The governor confirmed the MCAs were indeed part of some of the trips they are accusing her of pocketing imprests.
Meanwhile, Kirinyaga MCAs have demanded for mediation with Waiguru to resolve the budget and political standoff in the county.
This is even as the Controller of Budget insisted that the MCAs violated provisions of the Public Finance Management Act and other related laws in ‘overhauling’ executive’s budget.
Appearing before the Senate Devolution and Intergovernmental Relations Committee, a conciliator, the ward representatives demanded that Waiguru withdraws the two constitutional petitions she filed in the High Court and assents to the disputed Appropriations Bill.
County assembly speaker Antony Gathumbi and majority leader James Murango said the MCAs want Waiguru to sign the Bill and cause its publication in the Kenya Gazette.
“The governor is not seeking the intervention of the Senate in good faith. This is demonstrated by the fact that she had severally sued the county assembly and obtained conservatory orders on the subject matter which she has invited the Senate to intervene over,” Murango said.
They said any step to address the governor’s concerns in the budget would be dealt with through a supplementary appropriations bill.
On Tuesday, the county executive obtained an order staying the implementation of the Appropriations Bill disputed by the governor.
The bill was set to automatically become law on Friday after two-thirds of the MCAs rejected the governor’s reservations.
Waiguru had protested what she termed as overhaul of the budget by the MCAs in blatant violations of the law and petitioned the Senate to intervene.
On Wednesday, the MCAs defended their action, saying they followed the due process and guidelines provided by the CoB in approving the budget.

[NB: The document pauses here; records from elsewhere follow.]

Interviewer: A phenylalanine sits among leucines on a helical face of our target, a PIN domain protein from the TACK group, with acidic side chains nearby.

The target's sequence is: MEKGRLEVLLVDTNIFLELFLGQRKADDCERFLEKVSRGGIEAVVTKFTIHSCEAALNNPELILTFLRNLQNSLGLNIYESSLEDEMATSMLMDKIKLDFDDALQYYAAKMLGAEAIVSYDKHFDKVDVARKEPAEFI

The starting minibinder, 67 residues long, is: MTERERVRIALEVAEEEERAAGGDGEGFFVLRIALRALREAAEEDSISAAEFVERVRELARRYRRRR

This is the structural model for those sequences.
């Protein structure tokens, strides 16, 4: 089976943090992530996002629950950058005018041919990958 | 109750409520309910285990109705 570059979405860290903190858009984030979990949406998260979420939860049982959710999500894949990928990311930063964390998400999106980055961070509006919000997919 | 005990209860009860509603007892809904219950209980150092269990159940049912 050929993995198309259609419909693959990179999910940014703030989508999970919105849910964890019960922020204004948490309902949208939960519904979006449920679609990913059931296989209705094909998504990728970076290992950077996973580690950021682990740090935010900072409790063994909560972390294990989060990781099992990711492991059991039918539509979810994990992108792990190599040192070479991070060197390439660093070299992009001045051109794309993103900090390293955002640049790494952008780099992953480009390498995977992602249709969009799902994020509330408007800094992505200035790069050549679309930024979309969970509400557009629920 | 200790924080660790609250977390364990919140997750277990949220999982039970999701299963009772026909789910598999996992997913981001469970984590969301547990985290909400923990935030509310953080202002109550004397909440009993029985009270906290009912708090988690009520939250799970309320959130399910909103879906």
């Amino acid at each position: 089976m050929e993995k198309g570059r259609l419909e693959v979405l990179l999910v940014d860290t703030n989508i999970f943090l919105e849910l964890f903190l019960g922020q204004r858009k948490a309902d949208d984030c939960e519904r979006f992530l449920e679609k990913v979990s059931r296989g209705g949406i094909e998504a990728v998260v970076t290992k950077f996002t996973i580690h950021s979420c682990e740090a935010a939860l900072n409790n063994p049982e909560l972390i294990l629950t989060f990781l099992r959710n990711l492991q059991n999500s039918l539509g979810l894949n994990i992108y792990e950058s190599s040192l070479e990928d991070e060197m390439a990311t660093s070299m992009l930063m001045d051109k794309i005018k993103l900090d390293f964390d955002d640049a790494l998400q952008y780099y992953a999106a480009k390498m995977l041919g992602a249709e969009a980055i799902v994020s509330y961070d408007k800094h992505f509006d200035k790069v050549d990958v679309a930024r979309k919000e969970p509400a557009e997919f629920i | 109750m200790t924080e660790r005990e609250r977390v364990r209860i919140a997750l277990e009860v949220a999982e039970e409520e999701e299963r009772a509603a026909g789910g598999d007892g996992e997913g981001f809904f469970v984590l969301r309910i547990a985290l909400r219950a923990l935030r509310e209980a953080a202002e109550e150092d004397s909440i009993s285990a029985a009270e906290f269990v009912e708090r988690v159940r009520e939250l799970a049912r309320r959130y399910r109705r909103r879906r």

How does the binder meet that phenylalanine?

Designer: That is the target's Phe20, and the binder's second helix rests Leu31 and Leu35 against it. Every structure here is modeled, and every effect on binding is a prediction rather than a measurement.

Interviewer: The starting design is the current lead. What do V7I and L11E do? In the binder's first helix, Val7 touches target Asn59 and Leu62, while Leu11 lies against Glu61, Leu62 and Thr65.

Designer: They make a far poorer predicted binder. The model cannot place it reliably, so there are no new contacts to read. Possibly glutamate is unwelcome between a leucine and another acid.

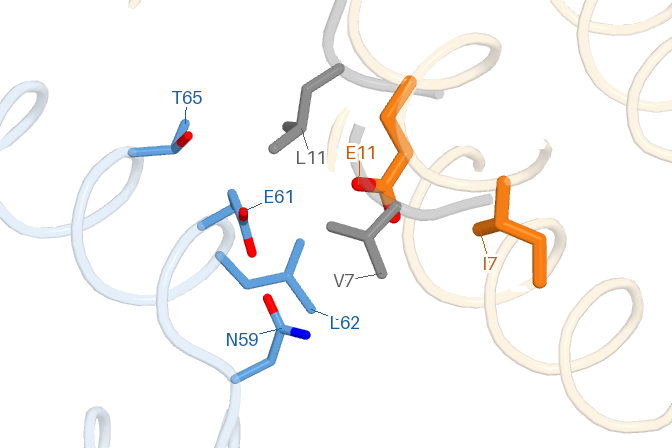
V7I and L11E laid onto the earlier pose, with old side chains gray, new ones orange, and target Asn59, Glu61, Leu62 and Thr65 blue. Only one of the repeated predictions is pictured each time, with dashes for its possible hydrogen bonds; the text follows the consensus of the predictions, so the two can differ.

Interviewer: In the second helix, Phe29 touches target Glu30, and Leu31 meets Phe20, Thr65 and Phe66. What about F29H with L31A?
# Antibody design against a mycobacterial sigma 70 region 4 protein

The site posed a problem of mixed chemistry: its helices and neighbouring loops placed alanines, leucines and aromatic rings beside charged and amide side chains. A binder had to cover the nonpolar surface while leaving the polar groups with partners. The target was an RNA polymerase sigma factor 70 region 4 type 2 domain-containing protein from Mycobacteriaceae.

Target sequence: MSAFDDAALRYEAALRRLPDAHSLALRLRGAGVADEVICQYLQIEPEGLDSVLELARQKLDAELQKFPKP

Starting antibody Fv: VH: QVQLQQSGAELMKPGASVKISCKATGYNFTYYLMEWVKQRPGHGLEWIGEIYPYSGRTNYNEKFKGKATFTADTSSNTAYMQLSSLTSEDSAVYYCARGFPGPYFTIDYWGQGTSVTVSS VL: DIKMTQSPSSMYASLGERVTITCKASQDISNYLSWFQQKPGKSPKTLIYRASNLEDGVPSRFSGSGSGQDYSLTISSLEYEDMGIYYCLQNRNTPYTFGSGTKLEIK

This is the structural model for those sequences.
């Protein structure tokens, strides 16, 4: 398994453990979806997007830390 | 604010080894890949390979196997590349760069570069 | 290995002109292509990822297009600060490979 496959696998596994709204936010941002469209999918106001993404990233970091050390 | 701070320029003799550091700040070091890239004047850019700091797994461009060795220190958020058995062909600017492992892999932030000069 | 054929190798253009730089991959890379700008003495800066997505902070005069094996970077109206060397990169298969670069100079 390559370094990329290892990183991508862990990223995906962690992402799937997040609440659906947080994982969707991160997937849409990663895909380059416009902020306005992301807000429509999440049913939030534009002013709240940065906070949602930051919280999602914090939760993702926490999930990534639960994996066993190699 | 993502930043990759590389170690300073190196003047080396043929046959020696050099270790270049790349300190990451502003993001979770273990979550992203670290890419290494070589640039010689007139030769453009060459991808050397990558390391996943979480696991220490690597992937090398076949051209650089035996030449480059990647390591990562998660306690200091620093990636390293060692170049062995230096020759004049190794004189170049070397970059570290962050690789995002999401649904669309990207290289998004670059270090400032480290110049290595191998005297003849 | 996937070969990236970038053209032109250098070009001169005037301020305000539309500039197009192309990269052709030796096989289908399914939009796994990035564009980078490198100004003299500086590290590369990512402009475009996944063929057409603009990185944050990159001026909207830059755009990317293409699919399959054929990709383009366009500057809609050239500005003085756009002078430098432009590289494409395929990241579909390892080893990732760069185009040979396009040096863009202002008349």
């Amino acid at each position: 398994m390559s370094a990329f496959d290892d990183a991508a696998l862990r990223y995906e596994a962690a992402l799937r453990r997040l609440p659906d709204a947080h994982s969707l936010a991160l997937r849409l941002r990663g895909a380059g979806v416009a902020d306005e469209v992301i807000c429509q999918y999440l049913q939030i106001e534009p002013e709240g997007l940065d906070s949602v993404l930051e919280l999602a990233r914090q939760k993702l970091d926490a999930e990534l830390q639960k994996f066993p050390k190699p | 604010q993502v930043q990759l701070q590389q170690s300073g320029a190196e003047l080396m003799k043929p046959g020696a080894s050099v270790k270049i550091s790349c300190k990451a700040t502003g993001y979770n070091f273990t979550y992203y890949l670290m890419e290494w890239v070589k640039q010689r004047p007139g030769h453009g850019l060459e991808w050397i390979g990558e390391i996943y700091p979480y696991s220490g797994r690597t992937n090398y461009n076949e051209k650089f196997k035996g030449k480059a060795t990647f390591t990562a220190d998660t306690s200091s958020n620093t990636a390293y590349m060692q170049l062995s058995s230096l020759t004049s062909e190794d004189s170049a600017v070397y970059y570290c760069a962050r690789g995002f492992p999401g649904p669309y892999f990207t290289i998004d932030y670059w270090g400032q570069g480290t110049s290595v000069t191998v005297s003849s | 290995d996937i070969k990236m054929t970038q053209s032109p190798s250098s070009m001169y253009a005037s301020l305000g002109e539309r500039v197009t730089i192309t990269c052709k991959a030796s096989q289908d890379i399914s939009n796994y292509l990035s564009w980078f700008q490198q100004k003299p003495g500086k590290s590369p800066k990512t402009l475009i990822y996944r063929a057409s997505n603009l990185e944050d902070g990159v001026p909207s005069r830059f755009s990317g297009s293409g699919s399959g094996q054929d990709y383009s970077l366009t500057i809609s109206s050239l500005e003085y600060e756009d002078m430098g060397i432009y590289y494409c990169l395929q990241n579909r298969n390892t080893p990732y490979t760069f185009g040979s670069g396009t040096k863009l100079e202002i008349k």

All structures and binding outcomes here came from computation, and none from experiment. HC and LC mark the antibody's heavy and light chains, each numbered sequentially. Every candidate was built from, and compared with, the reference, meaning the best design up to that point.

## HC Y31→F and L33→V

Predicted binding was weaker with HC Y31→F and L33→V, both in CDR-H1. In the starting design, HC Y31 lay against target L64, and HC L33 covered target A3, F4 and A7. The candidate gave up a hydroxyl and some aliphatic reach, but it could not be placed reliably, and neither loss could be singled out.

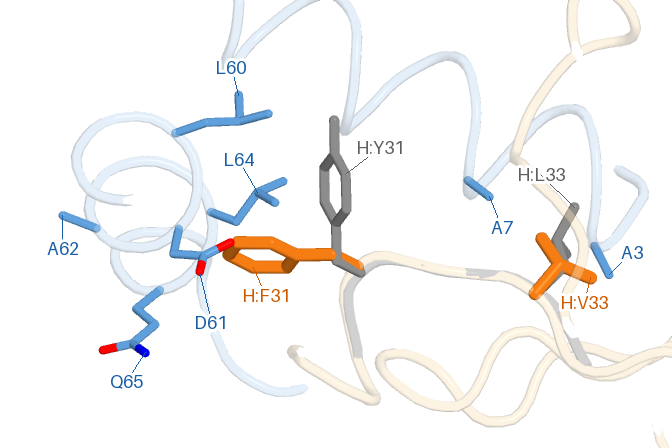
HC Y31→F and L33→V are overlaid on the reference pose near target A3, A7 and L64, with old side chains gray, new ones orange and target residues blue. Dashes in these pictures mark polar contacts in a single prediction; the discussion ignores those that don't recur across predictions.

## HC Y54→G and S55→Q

“We followed the law and the advice that had been given by the CoB. We followed the annual development and the county fiscal strategy paper which we approved in concurrence with the executive,” the county assembly Budget and Appropriations Committee chairman David Mathenge said.
But CoB Margaret Nyakango, who had on Tuesday said the MCAs used the wrongs she had flagged in the initial budget estimates to commit another wrong, insisted that the ward reps violated the law in preparing their own budget and passing it.
Nyakango said such a bill must originate from the executive as provided for in the PFM Act.
“The county assembly removed from the budget the Sh146 million grant from World Bank contrary to Section 138 (5) PFM that states that such grants must be appropriated,” she said.
Further, the CoB faulted the assembly for allocating more than Sh200 million for the construction of assembly chamber building to the detriment of other pressing priorities.
“It is still our view that the allocation to this project should have been staggered so that other priorities do not suffer,” she said.
While maintaining their innocence, Mathenge sought to blame Waiguru and her administration, claiming that the executive declined to give them crucial documents, including staff audit report and grant work plans, to guide them in making changes to the budget.
“The county assembly has been sitting under a tent for two years now. It has been so challenging on the part of the county assembly,” he said.